──────── ENTRIES SHOWN

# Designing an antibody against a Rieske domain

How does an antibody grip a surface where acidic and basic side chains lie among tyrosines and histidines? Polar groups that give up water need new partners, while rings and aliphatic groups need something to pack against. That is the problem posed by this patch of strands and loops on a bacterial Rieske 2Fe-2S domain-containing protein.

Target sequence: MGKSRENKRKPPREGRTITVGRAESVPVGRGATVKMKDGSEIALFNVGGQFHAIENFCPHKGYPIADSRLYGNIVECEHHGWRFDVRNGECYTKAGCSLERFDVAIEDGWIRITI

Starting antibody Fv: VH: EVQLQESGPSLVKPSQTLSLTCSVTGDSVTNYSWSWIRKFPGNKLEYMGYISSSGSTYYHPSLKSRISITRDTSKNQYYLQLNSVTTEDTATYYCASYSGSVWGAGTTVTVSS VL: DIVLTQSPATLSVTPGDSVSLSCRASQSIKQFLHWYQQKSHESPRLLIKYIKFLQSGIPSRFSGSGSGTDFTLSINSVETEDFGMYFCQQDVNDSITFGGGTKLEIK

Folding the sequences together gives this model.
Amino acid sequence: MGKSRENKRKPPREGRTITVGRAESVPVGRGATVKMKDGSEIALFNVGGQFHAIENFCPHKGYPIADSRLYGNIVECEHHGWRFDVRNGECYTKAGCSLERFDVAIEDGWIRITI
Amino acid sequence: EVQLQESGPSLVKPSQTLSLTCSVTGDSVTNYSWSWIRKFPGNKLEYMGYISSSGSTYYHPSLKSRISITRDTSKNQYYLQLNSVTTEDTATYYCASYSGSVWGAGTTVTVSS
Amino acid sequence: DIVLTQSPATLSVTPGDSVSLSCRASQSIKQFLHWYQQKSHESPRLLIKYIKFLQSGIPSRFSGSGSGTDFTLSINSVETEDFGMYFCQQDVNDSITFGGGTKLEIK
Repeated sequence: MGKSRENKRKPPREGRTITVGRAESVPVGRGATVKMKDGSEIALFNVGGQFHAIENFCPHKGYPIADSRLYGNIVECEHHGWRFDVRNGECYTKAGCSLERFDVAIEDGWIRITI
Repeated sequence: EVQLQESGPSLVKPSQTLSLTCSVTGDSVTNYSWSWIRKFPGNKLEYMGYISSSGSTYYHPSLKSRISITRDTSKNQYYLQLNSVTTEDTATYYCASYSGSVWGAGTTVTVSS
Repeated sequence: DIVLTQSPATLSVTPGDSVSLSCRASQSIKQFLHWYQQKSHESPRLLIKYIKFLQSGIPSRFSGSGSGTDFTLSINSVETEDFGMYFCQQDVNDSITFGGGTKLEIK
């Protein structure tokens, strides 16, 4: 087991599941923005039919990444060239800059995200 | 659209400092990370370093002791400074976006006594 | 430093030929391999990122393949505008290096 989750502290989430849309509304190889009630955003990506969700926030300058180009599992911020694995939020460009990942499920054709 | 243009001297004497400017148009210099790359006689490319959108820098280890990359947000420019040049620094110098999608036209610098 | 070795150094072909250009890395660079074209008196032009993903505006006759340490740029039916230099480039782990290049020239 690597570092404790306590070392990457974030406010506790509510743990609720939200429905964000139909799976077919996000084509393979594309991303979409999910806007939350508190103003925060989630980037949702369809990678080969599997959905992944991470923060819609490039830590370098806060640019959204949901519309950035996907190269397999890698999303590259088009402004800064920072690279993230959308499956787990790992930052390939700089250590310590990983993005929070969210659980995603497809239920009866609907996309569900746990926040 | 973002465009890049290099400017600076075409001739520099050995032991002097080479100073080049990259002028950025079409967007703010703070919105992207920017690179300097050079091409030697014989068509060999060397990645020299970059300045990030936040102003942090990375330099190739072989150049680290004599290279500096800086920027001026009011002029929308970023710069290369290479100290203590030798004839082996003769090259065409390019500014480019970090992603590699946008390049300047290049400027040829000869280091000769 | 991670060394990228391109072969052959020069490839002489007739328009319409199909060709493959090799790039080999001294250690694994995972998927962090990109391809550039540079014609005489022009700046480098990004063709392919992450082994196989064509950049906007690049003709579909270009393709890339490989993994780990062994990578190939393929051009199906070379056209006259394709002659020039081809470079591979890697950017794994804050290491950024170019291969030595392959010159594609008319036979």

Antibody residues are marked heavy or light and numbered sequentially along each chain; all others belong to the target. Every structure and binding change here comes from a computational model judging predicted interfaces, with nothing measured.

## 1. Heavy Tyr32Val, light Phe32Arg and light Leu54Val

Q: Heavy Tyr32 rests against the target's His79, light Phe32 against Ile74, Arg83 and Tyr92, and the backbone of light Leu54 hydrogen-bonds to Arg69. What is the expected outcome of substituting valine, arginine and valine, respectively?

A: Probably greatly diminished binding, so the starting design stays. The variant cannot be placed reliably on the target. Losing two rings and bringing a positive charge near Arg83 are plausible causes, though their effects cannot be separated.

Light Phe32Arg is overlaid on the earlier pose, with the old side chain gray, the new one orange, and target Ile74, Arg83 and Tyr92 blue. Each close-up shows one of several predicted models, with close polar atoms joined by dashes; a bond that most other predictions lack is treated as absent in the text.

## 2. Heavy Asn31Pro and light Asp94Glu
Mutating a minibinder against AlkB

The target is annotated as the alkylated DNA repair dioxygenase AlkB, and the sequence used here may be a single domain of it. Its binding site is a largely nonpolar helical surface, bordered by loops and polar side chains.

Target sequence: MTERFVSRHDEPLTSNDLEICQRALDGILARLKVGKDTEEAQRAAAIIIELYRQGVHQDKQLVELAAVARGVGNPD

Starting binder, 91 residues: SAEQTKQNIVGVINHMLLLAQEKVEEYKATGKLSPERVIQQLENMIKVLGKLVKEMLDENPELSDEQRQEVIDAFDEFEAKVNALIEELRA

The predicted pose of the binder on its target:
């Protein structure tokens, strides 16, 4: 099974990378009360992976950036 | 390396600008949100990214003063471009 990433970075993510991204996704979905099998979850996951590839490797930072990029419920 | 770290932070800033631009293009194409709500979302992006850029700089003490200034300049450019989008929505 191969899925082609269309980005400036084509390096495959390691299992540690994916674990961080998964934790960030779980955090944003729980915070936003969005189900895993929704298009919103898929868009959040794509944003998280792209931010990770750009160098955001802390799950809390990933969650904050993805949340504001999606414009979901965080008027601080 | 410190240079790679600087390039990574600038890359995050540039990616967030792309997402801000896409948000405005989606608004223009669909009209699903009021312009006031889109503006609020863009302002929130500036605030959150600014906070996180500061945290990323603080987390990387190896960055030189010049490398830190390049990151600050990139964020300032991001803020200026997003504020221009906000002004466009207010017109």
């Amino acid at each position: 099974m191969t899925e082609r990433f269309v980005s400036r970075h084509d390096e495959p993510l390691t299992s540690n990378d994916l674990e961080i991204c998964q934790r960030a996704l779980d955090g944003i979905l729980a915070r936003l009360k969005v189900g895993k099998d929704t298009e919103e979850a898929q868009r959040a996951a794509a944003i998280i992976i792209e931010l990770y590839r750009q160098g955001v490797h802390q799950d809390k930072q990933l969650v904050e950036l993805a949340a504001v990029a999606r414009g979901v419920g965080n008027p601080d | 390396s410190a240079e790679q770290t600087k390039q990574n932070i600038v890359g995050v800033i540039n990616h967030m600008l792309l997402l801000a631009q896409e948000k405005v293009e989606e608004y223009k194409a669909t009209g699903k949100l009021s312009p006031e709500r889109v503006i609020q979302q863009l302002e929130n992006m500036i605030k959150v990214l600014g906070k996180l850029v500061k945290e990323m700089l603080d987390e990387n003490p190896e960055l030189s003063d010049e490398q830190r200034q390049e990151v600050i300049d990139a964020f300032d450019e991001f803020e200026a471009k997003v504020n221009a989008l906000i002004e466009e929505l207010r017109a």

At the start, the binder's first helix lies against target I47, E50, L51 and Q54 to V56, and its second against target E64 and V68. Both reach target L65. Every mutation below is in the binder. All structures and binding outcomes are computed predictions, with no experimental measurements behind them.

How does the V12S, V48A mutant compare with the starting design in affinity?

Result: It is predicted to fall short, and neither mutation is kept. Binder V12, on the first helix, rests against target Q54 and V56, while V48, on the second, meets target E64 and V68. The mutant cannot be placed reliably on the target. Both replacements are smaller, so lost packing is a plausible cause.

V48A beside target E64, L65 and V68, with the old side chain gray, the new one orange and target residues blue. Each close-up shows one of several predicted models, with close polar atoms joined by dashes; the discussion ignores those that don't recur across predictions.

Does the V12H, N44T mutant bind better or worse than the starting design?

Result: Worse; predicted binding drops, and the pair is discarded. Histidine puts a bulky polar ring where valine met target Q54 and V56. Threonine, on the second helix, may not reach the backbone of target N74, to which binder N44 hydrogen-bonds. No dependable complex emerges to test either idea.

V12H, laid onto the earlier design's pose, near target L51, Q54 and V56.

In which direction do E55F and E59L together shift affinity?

────────────────
──────── ENTRIES SHOWN

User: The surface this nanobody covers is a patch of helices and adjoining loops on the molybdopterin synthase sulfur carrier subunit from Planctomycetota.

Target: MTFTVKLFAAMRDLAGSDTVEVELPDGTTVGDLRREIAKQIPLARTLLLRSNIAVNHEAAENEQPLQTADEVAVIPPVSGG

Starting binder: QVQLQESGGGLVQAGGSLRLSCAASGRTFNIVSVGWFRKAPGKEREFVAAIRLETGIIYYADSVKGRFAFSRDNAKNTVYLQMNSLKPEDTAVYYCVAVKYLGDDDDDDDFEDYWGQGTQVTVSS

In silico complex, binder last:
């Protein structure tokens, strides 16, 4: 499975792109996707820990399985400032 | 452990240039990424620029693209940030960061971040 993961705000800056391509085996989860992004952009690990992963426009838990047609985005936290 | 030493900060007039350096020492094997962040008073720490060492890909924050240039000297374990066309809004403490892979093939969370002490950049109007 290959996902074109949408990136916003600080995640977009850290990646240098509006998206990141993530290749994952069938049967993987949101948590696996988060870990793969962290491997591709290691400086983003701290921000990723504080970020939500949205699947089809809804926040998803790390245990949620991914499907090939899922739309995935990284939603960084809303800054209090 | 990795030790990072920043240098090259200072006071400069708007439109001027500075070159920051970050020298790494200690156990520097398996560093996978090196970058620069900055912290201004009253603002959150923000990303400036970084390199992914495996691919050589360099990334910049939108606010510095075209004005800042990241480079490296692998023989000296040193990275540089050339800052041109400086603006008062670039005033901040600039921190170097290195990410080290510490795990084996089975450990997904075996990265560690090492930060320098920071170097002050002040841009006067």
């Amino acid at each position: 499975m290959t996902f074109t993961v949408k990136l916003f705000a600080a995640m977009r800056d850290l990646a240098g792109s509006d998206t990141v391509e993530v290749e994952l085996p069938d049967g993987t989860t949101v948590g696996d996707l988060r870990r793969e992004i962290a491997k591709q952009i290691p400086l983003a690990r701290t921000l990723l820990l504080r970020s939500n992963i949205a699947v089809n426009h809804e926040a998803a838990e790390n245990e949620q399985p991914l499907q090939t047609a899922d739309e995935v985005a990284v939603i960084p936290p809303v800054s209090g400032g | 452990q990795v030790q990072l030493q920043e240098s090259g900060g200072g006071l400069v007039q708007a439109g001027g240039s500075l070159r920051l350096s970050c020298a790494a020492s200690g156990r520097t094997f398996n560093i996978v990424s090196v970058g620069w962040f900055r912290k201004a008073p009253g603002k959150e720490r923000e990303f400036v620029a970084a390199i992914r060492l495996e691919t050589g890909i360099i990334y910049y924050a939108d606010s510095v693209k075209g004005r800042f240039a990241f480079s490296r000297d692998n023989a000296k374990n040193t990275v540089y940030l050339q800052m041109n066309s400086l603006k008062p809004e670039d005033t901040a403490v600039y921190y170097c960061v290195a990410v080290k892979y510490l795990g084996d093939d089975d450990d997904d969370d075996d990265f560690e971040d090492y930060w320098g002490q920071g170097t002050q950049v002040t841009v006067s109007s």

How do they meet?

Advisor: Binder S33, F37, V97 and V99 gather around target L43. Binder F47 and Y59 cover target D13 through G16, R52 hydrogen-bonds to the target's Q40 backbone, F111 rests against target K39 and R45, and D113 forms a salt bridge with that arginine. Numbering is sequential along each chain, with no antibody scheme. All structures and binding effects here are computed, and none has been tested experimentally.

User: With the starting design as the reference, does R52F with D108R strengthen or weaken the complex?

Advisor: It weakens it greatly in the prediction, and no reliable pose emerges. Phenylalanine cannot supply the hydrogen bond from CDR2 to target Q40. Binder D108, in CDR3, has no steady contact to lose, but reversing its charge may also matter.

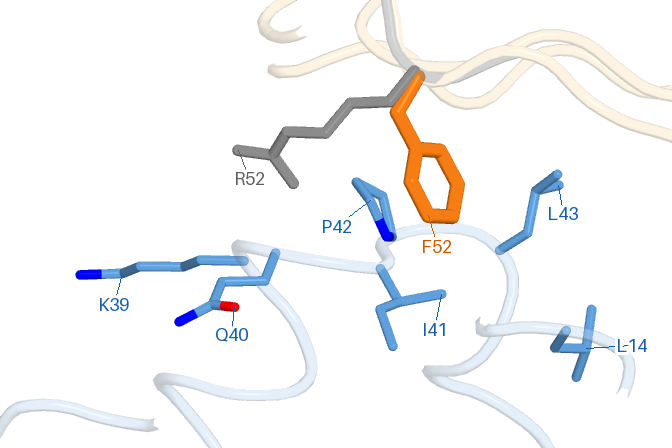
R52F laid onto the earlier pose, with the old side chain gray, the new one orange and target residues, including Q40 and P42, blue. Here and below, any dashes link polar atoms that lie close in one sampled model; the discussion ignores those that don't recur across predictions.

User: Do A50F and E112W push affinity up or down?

────────────────

_EXERCISE GOAL_.
Would you copy the lines above exactly, starting with the one that has "User: With the" and ending with the one that has "User: Do A50F", both included, without the pictures?

_ANSWER TO THIS TASK_.
User: With the starting design as the reference, does R52F with D108R strengthen or weaken the complex?

Advisor: It weakens it greatly in the prediction, and no reliable pose emerges. Phenylalanine cannot supply the hydrogen bond from CDR2 to target Q40. Binder D108, in CDR3, has no steady contact to lose, but reversing its charge may also matter.

R52F laid onto the earlier pose, with the old side chain gray, the new one orange and target residues, including Q40 and P42, blue. Here and below, any dashes link polar atoms that lie close in one sampled model; the discussion ignores those that don't recur across predictions.

User: Do A50F and E112W push affinity up or down?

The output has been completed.